Berdasarkan data yang ada, jumlah masjid dan musholla yang telah terdata dalam aplikasi SIMAS di wilayah kecamatan ngantru Kabupaten Tulungagung mencapai kurang lebih 288 Masjid Dan Mushola. Namun demikian, masih terdapat sekitar kurang lebih 100 masjid dan musholla yang belum terdaftar sehingga perlu dilakukan pendataan dan verifikasi secara langsung di lapangan.

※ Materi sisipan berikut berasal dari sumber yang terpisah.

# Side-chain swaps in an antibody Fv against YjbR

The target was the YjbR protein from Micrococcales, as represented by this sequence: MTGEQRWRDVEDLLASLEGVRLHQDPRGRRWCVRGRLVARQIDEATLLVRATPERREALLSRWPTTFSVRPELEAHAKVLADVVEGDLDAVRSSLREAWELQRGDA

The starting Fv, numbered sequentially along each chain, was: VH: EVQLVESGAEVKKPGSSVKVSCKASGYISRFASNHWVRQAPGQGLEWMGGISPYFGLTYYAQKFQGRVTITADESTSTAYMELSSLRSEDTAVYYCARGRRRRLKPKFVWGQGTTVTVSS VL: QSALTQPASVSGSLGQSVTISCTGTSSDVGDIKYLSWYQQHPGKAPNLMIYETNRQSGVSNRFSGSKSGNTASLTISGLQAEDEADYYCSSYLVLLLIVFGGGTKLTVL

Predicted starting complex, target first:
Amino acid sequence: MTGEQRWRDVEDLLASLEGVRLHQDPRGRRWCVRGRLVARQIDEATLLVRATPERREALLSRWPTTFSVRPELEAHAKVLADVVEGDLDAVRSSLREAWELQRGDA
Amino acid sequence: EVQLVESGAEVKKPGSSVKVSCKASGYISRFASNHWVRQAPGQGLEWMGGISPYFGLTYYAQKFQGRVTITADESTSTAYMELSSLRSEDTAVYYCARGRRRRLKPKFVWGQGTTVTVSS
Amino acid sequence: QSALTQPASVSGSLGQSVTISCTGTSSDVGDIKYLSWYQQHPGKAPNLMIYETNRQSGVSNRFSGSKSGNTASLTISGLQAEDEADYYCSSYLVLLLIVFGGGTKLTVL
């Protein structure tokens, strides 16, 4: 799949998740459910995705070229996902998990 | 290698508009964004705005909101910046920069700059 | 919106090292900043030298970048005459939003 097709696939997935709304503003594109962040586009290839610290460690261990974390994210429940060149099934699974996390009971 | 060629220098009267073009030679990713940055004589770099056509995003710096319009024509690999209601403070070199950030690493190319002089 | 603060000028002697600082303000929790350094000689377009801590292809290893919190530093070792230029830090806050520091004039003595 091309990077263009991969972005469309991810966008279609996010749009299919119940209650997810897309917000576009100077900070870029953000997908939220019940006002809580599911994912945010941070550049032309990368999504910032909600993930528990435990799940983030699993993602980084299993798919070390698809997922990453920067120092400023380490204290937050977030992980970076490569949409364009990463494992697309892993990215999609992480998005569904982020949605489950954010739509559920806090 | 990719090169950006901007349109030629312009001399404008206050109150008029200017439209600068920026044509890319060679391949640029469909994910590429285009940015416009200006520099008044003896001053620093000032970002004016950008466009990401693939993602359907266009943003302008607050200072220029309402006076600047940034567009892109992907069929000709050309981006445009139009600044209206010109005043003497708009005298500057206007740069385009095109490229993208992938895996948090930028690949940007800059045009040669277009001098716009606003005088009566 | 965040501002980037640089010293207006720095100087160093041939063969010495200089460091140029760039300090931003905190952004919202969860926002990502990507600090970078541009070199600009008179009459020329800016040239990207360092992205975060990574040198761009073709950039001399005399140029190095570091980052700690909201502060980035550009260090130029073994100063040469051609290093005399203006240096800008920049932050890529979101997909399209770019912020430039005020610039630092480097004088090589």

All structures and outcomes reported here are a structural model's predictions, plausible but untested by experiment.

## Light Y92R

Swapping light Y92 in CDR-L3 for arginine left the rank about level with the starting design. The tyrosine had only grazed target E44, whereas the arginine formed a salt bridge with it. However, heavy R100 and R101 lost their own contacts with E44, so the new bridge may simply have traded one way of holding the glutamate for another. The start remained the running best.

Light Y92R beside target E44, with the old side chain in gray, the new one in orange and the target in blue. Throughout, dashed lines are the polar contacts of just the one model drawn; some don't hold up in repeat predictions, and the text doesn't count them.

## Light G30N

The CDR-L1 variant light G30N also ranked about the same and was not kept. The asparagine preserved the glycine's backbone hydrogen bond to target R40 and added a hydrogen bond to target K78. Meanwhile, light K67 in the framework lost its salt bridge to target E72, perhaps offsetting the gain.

Menindaklanjuti instruksi tersebut, Kepala KUA diminta menugaskan Penyuluh Agama Islam kecamatan ngantru untuk melaksanakan pendataan dan dokumentasi sebagai bagian dari penyusunan Album Digital Masjid dan Musholla. Kegiatan ini menjadi langkah strategis untuk menghadirkan data kemasjidan yang lebih lengkap, akurat, dan mudah diakses.


Pelaksanaan pendataan diawali dari Desa Bendosari, Kecamatan Ngantru. Para penyuluh melakukan kunjungan langsung ke masjid dan musholla untuk mengumpulkan data profil, dokumentasi bangunan, serta memastikan status keterdaftaran pada aplikasi SIMAS. Kegiatan ini mendapat sambutan positif dari pengurus masjid dan masyarakat setempat yang mendukung terwujudnya basis data kemasjidan yang lebih tertata.
Melalui Program Album Digital Masjid dan Musholla, diharapkan seluruh masjid dan musholla dapat terdokumentasi dengan baik serta terintegrasi dalam sistem informasi yang dimiliki Kementerian Agama. Dengan demikian, pelayanan, pembinaan, dan pengembangan kemasjidan dapat dilaksanakan secara lebih efektif dan tepat sasaran.
“Penyuluh Agama bukan hanya hadir sebagai pembimbing umat, tetapi juga menjadi penggerak tertib administrasi dan penguatan data kemasjidan demi terwujudnya pelayanan keagamaan yang semakin profesional dan berkualitas.”